WASHINGTON — Would Brett Kavanaugh really side with the court’s liberal justices in a death penalty case?
That was the question buzzing around the press room inside the Supreme Court building last month after oral arguments in a case that placed the court’s newest member under the spotlight.
Kavanaugh had just finished grilling Missouri’s attorney general on the state’s desire to execute an inmate by lethal injection, a procedure that might result in the man choking to death on his blood due to a rare medical condition.
The inmate had been scheduled to be executed in March until the court voted to stay the execution and hear the case. Chief Justice John Roberts along with Justices Samuel Alito, Clarence Thomas and Neil Gorsuch — all Republican appointees — wanted to reject the stay and let the execution go forward.
Now, the justices watched as Kavanaugh questioned whether Missouri’s plan to use lethal injection was inhumane.
“Are you saying, even if the method creates gruesome and brutal pain, you can still do it because there’s no alternative?” Kavanaugh asked during oral arguments. With skepticism, he added, “Is there any limit on that?”
Three months into his tenure, Kavanaugh’s allegiance to traditional conservative ideology is an open question. Some observers are downright pessimistic.
In December, Kavanaugh voted against hearing a case that would have helped defund Planned Parenthood. The petition was filed on behalf of Louisiana and Kansas, which sought to block lawsuits brought against states that had removed Planned Parenthood from its list of eligible Medicaid providers. Thomas, Alito and Gorsuch wanted to hear the case.
Two days later, the Washington Examiner published an op-ed under the headline, “Brett Kavanaugh is not the pro-life savior you’re looking for.”
Other actions so far suggest Kavanaugh may be closer to a swing vote than a reliable conservative in the mold of Thomas, Alito and Gorsuch.
In November, Kavanaugh joined the court’s liberal justices when he rejected the Trump administration’s request to block a high-profile climate change lawsuit from moving forward. Thomas and Gorsuch would have granted the request.
In another case, Kavanaugh appeared to side with consumers over corporate interests.
The case involved whether iPhone users could bring an anti-trust lawsuit against Apple over the company’s requirement that third-party developers sell iPhone apps only on Apple’s App Store. During oral arguments, Kavanaugh said that “consumers are harmed” by the policy.
Kavanaugh was addressing Solicitor General Noel Francisco, a Trump appointee, who was arguing on behalf of Apple.
That’s not to say Kavanaugh is in open rebellion against the Trump administration.
In October, the court heard a case involving the government’s ability to detain noncitizens who have committed certain crimes that make them deportable. The Trump administration believes such people can be detained any time after their release from jail — even decades later — and held without bond pending a deportation hearing.
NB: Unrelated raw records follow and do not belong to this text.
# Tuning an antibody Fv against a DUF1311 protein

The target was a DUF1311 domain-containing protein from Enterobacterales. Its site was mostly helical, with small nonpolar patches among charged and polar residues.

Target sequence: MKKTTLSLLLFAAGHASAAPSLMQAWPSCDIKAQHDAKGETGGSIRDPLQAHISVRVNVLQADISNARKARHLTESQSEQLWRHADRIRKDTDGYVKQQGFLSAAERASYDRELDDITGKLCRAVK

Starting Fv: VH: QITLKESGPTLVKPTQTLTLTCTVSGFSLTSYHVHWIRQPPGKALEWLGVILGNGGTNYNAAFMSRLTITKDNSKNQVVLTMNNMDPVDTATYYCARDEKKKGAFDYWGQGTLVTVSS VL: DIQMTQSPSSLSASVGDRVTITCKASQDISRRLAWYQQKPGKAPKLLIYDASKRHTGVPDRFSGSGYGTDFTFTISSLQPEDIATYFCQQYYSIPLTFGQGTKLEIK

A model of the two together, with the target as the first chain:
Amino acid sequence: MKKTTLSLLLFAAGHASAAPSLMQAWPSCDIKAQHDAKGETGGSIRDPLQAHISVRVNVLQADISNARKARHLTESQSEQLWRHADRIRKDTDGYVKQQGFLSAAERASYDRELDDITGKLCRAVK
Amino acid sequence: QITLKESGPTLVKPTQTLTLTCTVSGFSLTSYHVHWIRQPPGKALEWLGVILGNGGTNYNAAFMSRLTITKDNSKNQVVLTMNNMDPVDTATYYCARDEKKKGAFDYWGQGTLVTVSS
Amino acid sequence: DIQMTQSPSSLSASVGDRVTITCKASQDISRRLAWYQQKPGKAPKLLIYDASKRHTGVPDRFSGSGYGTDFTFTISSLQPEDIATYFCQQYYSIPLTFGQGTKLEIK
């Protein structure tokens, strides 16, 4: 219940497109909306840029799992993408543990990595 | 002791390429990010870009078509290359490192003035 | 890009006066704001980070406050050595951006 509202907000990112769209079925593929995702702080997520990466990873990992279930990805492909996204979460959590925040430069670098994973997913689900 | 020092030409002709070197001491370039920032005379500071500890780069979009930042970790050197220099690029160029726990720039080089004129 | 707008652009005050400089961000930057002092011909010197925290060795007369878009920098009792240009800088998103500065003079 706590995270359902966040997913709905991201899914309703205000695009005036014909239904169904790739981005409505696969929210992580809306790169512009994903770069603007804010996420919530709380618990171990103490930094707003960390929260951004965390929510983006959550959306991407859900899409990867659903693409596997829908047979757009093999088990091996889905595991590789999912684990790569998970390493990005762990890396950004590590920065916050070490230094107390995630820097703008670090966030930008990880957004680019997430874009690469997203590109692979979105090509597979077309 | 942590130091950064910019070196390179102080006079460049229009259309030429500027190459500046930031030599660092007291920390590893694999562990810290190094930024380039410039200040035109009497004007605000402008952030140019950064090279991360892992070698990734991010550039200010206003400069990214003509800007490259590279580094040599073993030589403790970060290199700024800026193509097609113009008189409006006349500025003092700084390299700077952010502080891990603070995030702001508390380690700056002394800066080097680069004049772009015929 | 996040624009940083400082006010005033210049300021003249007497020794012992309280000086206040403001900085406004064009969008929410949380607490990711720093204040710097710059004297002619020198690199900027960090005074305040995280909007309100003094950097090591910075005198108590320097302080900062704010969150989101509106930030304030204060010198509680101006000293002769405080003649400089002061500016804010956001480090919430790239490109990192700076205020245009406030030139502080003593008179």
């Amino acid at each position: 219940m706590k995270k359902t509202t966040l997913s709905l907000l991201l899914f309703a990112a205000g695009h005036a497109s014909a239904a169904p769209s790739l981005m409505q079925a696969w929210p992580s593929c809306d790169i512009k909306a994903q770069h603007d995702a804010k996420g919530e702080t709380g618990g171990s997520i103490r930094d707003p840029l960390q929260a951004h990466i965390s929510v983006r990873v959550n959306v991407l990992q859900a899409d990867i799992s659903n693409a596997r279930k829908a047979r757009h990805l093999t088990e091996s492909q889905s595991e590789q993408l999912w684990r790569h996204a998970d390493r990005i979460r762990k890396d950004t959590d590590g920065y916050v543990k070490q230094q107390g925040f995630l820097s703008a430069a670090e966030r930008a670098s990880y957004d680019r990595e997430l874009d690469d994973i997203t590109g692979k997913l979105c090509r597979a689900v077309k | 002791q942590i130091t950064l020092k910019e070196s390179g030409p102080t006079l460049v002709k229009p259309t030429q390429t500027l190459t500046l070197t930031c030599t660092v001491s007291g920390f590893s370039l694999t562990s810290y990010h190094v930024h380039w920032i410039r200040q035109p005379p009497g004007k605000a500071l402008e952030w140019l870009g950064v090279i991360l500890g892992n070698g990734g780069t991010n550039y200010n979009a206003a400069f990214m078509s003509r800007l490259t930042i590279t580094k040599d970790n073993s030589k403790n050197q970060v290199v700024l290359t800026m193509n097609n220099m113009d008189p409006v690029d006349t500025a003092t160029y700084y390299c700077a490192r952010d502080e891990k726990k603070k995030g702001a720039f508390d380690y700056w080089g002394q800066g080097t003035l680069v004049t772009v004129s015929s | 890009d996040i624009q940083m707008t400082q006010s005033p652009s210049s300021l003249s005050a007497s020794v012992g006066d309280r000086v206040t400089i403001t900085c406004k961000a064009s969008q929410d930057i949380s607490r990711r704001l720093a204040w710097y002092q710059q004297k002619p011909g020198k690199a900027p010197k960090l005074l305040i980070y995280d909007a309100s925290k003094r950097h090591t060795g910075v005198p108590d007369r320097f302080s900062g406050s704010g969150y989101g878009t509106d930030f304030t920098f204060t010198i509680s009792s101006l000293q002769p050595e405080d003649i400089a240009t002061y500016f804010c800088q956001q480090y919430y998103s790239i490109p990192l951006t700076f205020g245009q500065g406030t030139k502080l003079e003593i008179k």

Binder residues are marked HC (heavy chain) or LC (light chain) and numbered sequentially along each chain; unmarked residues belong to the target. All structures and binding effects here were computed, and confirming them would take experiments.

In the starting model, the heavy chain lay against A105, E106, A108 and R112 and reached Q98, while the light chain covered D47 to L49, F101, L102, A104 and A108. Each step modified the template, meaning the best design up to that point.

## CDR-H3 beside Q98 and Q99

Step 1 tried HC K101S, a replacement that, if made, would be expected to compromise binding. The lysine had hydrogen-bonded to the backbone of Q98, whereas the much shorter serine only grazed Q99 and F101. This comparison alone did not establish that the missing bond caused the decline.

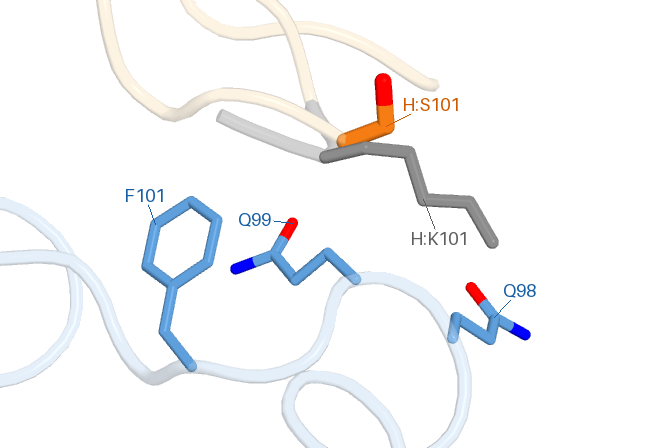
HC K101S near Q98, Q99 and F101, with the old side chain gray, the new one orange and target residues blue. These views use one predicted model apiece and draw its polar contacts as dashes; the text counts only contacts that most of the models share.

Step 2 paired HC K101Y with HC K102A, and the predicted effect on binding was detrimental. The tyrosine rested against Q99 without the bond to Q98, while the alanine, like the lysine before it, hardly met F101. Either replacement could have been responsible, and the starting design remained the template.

Kavanaugh appeared receptive to the Justice Department’s interpretation of federal immigration law.
“Congress did not put in a time limit” on how long the government had to find and detain an immigrant after their release from jail, Kavanaugh told a lawyer for the American Civil Liberties Union, which was representing a class of immigrants.
The court also has yet to rule on any landmark case in which Kavanaugh participated. But his actions so far suggest his ideology is closer to former Justice Anthony Kennedy than, say, Thomas, arguably the court’s most conservative justice, or even Gorsuch, Trump’s first appointee who often sides with Thomas.
But three issues before the court should provide a litmus test.
In February, 2019, the court will hear arguments over whether Commerce Secretary Wilbur Ross can be deposed in a lawsuit challenging the administration’s decision to add a controversial question about U.S. citizenship status to the 2020 census.
The Justice Department also has asked the court to support two other controversial policies of the Trump administration that have stalled in lower courts. One involves Trump’s ban on transgenders serving in the military. The other involves the fate of young undocumented immigrants protected from deportation under the Obama-era Deferred Action for Childhood Arrivals program, or DACA, which Trump revoked in his first year in office.
Both policies have been challenged in court and have yet to go into effect. The Justice Department has petitioned the Supreme Court to pick up the cases ahead of lower court rulings. A decision by the justices may come as soon as January.